伊勢の膝を肘に通して、また、頬を撫でている自分に気がついた。
あのまん丸な、輝く存在に、強かなビンタで息を吹き返されたような気がしている。……あれ? 果たしてそれは、あの月だったか? それとも月本だったか。
どっちもかもしれない。
「……だから、さ」
「え?」
「結婚を前提に、付き合ってほしい」
「え――あ、――あ――」
「俺……、別に高給取りじゃないし、ろくな仕事してきてないし、イケメンでもないんだけどな」
伊勢が、俺の後頭部に額をくっ付ける。俺のうなじの下の辺りが、しみしみと濡れ始めた。

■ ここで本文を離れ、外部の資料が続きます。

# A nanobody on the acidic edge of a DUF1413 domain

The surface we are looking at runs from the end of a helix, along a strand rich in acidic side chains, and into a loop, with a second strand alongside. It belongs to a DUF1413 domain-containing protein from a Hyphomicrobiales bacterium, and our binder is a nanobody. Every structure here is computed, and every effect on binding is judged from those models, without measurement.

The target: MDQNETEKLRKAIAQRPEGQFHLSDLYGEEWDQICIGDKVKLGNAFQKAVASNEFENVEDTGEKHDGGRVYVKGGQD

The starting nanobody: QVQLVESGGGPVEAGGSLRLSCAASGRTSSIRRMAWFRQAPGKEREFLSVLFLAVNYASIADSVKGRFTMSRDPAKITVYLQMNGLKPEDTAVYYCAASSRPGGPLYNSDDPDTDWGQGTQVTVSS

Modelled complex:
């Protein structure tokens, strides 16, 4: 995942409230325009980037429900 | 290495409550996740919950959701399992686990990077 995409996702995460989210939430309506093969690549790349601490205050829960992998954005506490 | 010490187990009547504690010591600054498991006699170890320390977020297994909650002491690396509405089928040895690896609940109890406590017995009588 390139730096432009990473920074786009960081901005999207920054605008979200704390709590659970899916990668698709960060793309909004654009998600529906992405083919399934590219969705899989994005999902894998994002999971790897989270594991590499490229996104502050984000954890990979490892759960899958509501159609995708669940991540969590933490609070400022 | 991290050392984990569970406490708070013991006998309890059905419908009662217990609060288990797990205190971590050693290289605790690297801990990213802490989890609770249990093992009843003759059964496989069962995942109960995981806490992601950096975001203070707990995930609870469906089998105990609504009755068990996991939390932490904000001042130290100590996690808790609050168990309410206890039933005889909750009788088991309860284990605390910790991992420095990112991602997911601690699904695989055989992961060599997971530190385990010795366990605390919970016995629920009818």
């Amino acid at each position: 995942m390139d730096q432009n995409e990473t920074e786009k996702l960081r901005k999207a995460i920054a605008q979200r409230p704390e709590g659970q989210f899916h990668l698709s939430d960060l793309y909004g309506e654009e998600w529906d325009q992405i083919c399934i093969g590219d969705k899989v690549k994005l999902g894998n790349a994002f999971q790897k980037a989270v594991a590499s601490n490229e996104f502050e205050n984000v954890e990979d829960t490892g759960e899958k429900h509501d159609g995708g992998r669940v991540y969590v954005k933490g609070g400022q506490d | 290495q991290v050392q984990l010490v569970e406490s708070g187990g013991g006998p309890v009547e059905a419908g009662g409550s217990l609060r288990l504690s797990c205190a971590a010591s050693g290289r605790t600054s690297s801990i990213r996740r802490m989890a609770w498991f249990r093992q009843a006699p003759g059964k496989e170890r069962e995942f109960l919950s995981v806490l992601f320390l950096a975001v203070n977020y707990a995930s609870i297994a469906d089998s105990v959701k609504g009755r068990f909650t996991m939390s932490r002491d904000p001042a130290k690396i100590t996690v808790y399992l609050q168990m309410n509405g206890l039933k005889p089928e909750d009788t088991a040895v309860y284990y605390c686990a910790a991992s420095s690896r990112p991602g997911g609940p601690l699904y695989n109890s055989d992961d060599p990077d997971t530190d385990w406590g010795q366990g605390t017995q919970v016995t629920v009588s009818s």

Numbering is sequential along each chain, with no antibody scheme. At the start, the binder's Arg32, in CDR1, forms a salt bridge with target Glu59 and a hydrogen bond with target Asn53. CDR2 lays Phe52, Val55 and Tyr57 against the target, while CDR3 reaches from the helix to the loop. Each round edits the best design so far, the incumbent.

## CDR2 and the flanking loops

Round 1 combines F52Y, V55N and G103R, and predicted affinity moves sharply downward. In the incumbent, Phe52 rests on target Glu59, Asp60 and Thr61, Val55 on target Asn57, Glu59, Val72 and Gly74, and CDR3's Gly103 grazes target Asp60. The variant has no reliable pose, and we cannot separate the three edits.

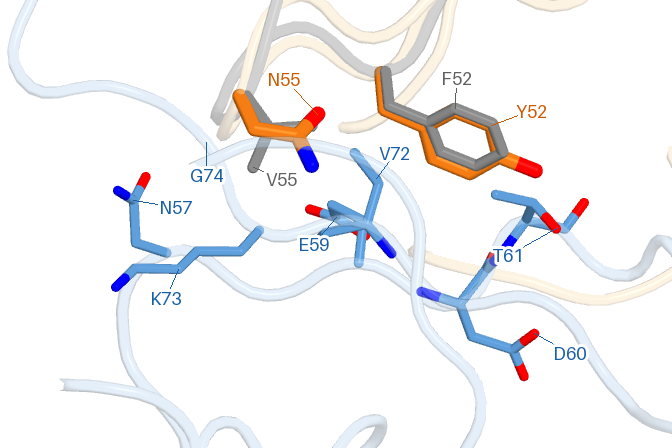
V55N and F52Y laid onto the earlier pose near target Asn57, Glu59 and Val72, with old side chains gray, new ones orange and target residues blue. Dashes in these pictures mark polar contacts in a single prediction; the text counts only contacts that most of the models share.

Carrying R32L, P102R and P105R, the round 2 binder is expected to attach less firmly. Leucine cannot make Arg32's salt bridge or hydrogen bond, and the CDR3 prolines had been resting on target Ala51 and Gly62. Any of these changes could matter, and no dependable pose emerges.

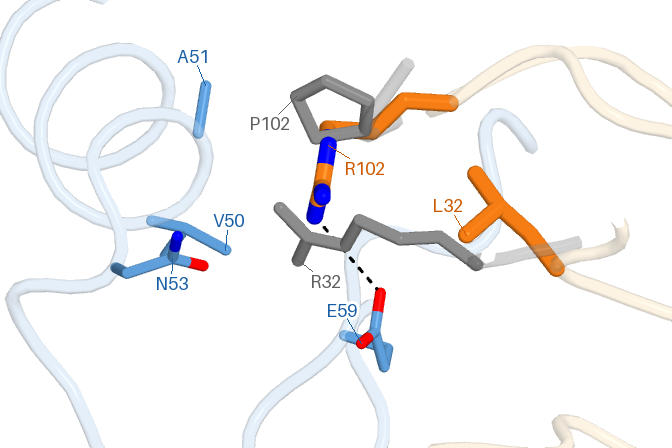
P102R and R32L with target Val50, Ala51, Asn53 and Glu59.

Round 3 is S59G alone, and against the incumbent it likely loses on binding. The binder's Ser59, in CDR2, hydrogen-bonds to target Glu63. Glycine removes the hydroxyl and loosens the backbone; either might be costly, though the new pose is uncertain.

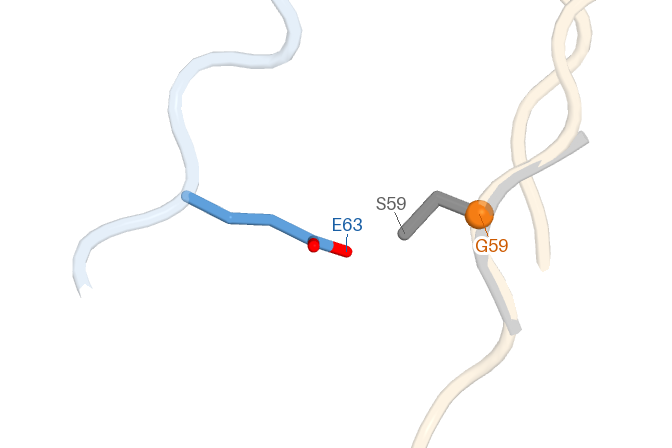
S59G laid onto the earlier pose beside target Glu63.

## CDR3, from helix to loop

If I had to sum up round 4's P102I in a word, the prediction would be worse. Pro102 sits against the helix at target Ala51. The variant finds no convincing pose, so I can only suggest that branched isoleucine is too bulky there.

「わ、私、松尾に、結婚してほしいって言おうとしたんだけど。さっき。酷いことしたけど……酷いことしたから……言えなくて」
彼女の声も濡れていた。突如、彼女の体温が温かくなった気がした。
「……それって逆プロポーズな気がするな」
「そのつもりだったんだけど、そっちもそうじゃん」
「……そうだな。……え? じゃあ、結局どうなるんだ? 俺たち。付き合うのか? それか――結婚? マジか」
「どうしようかなあ」子供みたいな声で言いながら、伊勢が道路脇の雪山に手をかざした。彼女の指先の三本線が粉雪の表面を囓っていく。「どうしようかなあ。北広島に住めないでしょ、松尾」
そう言う声は、ひたひたと喜びに満ちていた気がする。
「それを言うなら、伊勢だって。……青春時代は北広島を出たいんじゃなかったっけ?」
「松尾と一緒なら、今からでも、どこにでも、行ける気がするんだよね。あはは! あはははははっ! どうしよっかなー!」
どうしようかな、か。
そういう迷いは、ひょっとしたらこれまでの彼女の人生には殆ど無かった、人生の幸福を湛えた悩みなのかもしれない。

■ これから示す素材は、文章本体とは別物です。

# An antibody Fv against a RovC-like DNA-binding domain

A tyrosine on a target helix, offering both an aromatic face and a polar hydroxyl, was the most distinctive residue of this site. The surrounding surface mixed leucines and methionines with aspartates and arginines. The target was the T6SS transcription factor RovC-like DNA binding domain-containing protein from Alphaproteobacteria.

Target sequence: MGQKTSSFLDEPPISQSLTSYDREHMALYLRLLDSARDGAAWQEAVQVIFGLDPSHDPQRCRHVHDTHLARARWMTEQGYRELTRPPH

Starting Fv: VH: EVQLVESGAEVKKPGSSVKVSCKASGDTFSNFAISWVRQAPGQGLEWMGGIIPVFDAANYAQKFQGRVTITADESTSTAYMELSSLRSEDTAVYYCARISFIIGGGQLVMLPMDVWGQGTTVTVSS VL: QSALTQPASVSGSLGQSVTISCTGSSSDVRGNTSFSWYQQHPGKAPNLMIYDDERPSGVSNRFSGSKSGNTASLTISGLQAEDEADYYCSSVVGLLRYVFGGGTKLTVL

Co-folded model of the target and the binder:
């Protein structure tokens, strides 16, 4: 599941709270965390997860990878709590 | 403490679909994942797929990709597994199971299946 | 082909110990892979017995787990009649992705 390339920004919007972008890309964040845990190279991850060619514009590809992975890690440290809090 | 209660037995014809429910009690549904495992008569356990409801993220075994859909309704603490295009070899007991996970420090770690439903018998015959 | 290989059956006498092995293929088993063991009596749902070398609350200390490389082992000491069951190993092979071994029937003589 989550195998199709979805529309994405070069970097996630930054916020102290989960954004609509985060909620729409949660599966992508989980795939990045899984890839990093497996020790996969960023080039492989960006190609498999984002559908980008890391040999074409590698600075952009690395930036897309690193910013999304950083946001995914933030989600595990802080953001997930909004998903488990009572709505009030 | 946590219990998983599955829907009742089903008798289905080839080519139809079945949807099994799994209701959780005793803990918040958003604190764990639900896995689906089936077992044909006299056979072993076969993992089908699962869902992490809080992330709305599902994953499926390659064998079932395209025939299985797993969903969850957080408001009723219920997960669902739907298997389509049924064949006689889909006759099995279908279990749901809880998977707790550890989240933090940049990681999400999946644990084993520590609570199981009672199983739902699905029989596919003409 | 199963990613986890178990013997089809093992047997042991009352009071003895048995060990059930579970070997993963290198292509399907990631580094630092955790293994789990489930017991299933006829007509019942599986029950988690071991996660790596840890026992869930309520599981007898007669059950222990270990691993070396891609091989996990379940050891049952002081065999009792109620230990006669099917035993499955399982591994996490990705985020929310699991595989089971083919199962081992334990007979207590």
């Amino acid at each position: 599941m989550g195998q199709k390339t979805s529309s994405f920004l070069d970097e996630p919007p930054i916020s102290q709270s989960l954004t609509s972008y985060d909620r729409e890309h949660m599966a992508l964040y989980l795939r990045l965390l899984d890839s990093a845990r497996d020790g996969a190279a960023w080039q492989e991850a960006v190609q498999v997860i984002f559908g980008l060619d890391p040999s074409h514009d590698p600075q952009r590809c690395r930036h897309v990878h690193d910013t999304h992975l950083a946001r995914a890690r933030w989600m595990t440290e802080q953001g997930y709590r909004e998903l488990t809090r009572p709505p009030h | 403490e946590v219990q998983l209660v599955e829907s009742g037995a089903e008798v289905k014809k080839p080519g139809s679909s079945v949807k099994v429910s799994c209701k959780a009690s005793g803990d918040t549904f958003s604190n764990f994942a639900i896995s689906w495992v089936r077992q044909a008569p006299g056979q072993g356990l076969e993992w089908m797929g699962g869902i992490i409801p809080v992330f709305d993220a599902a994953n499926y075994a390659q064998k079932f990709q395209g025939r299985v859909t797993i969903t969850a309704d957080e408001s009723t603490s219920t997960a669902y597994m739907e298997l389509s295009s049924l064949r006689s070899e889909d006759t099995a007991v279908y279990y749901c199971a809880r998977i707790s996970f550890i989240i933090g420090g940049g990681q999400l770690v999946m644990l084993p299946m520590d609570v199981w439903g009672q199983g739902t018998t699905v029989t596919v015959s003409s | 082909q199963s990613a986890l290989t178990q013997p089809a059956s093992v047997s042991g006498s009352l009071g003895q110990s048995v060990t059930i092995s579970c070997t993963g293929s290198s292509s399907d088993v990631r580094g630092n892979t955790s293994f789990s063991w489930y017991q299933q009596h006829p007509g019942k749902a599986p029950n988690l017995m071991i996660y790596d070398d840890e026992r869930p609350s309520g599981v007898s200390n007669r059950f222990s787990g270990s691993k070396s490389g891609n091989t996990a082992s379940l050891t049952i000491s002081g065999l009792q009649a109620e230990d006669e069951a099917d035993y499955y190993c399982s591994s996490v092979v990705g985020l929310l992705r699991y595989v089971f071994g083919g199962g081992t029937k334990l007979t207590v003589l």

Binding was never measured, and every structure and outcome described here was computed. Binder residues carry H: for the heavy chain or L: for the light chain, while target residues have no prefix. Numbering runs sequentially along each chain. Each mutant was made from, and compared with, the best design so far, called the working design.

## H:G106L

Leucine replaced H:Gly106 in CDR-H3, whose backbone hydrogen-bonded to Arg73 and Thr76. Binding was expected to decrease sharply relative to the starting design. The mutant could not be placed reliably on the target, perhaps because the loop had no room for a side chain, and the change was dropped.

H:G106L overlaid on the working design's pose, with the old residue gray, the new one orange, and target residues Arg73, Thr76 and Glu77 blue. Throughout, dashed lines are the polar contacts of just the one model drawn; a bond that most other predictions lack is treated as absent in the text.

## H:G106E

不意に、伊勢が俺の背中から飛び降りた。バンプスに雪が入るのも構わず、素手を真っ赤に染めて白い雪を固め、「えいやっ」と俺に雪玉を投げつける。胸に当たって白い雪が張り付いた。
「なんだよっ」
「何かニヤニヤしててキモいんですけど」
「言っておくけどな」俺も雪玉を軽くまとめて、彼女にぶん投げる。それは彼女の腰に強かに当たって、パンと音を出した。「お前も相当キモい顔してんだよっ」
「はあっ!? うざっ! ていうか、痛いんだけどっ!」
今度は、彼女の投げた雪玉が真っ直ぐ俺の顔に当たる。火照った顔が冷えた。
それからは、もう雪合戦と言うよりは粉雪の引っかけ合いに発展した。
もう、この後行かなければならない二次会とか、スタックしたままの軽とか、仕事が不確かなこととか、背中の傷のこととかは全くどうでも良くなってしまった。それは、随分心が軽くなる無関心だった。
唯一気がかりだったのがけいちゃんの告白の結果だったんだが、結局予想通りの結果だった。
*
後々になって、俺はこの日の出来事を思い返すことがある。
……そうだな。
あれは里映と出会ってから、三番目に嬉しい出来事だった。